28 Nisan 2018 Cumartesi

&


Her medeniyetin, devletin ‘dumanlar ve alevler içinde çalışan ustaları’ vardır. Tarlaya tohum eker gibi geleceğe yatırım yapar bu çiftçi benzeri mimarlar, şairler, alimler ve siyaset adamları.

Bunlar ilk yorumculardır. Ya başlangıç aşamasını inşa ederler ya da bitişten sonraki kalkışı başlatırlar. Özü bulurlar, yeniden ayağa kaldırıp hayatın, şiirin, politikanın yaşam alanlarına sürerler.
Yunus böyledir. Mevlana, İbn-i Arabi, İmam Maturidi, Gazali bu neviden kurucu şahsiyetlerdir.

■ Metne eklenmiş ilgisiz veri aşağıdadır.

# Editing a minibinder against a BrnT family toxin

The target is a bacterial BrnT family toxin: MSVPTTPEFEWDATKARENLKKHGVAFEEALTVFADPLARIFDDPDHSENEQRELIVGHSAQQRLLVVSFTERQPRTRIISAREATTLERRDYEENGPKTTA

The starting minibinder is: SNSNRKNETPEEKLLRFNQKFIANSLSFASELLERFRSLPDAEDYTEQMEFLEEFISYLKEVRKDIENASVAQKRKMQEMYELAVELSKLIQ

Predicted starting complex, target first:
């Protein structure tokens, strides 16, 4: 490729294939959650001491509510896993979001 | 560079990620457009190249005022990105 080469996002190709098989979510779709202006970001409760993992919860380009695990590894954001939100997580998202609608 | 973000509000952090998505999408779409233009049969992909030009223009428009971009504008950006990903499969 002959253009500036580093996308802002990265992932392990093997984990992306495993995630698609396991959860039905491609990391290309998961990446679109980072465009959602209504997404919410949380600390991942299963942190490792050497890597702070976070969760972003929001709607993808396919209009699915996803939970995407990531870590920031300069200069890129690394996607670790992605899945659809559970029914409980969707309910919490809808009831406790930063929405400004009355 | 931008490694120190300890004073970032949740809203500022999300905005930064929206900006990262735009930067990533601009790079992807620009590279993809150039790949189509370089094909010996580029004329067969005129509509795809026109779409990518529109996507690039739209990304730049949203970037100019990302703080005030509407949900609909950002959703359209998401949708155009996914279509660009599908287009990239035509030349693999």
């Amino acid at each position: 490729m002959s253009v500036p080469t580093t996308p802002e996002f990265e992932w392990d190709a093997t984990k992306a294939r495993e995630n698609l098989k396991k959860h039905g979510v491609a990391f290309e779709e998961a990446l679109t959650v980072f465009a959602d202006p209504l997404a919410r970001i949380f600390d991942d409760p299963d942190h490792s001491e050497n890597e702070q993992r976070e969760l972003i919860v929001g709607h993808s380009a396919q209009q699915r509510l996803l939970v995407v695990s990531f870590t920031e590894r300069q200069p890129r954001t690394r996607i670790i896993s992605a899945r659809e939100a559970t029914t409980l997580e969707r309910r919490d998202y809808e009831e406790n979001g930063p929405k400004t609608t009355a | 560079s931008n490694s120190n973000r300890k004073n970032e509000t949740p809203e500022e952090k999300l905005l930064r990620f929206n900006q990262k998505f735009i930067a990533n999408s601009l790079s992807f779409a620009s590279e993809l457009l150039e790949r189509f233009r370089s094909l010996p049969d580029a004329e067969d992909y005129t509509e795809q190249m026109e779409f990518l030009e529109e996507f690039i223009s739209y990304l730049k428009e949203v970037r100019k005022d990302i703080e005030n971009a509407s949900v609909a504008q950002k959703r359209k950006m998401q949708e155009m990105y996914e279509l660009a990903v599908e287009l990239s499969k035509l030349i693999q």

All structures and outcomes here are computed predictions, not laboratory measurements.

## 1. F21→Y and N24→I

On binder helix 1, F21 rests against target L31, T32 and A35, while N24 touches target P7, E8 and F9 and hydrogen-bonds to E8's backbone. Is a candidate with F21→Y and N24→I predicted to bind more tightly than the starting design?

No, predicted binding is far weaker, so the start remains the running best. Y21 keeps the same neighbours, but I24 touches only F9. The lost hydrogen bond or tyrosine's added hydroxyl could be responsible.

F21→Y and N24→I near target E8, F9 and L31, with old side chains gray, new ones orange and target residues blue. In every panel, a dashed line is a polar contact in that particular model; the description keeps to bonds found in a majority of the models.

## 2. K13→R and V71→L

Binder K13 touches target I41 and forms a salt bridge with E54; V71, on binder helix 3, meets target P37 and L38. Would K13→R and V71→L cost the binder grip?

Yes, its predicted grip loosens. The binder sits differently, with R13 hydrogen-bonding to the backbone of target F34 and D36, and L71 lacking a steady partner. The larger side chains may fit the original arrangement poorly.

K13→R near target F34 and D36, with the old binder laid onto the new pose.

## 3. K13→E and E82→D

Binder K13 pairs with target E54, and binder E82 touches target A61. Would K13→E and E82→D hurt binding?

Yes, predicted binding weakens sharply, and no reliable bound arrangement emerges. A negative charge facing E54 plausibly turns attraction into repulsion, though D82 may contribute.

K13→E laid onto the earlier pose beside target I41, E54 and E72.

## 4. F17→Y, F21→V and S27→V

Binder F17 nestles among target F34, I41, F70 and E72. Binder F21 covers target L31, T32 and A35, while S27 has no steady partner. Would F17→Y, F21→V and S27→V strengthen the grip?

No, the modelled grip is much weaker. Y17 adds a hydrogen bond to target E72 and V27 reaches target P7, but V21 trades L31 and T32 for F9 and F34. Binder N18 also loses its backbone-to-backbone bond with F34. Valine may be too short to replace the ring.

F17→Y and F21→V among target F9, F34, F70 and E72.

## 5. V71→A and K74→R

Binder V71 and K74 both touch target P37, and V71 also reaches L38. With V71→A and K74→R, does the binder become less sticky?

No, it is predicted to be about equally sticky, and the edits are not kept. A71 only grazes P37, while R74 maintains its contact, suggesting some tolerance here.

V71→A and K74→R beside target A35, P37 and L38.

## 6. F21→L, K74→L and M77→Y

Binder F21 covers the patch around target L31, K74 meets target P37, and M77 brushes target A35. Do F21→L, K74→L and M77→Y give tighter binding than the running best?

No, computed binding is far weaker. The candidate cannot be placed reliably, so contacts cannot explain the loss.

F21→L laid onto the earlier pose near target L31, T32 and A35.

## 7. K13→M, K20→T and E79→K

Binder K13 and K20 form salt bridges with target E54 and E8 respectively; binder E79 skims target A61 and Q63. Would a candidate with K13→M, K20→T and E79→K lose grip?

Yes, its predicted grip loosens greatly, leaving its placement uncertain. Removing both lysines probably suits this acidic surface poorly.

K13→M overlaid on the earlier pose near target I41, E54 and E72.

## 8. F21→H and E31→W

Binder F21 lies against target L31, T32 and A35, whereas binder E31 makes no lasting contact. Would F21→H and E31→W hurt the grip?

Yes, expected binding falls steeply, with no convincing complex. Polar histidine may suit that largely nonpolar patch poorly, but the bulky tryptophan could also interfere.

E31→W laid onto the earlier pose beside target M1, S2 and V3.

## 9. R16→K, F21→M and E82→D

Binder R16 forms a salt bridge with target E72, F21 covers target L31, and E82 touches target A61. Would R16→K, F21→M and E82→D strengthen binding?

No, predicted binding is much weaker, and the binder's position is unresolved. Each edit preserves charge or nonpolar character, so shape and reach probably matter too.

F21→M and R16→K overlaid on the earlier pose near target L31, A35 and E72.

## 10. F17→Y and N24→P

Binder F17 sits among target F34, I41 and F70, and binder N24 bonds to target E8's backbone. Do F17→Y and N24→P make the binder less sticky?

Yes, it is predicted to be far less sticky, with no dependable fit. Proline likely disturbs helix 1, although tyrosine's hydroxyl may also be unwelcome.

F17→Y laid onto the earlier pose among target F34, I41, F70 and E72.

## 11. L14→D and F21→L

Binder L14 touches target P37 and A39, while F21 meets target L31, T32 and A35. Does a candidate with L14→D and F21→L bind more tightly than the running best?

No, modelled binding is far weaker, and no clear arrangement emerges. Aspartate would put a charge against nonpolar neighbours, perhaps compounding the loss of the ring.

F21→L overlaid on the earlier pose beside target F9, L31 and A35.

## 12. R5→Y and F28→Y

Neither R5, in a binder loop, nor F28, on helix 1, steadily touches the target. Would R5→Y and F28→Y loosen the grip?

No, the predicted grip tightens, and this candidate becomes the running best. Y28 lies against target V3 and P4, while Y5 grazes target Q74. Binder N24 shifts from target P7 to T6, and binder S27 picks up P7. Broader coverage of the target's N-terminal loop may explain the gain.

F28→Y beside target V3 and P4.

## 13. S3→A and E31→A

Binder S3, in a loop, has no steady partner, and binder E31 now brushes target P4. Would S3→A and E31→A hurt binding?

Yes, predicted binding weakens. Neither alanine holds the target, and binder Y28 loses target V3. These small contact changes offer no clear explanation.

Akif, Necip Fazıl, Sezai Karakoç ise aynı gerçeğin, yolun devam ettiricileridirler.

Elbette kurucu kişiliklerle sürdürücü şahsiyetler ve felsefeler arasında, kaynak bakımından olmasa da tutum ve derinlikler yönünden ayrımlar taşırlar.

Örneğin Yunus bizim medeniyet şiirimizin, Hasan Bin Sabit gibi Peygamber şairlerinden sonra gelen sabahıdır. Gazali ilmihalin şafağıdır. Mevlana ve İbn-i Arabi ise ‘vahdet ‘ düşüncesinin tan yeridir.

Sonraki gelenlerse bu kökleri kendi orijinalliğine sadık kalarak yenilemişler, aslına döndürmüşler, aynı temellere nefes tazeletmişlerdir.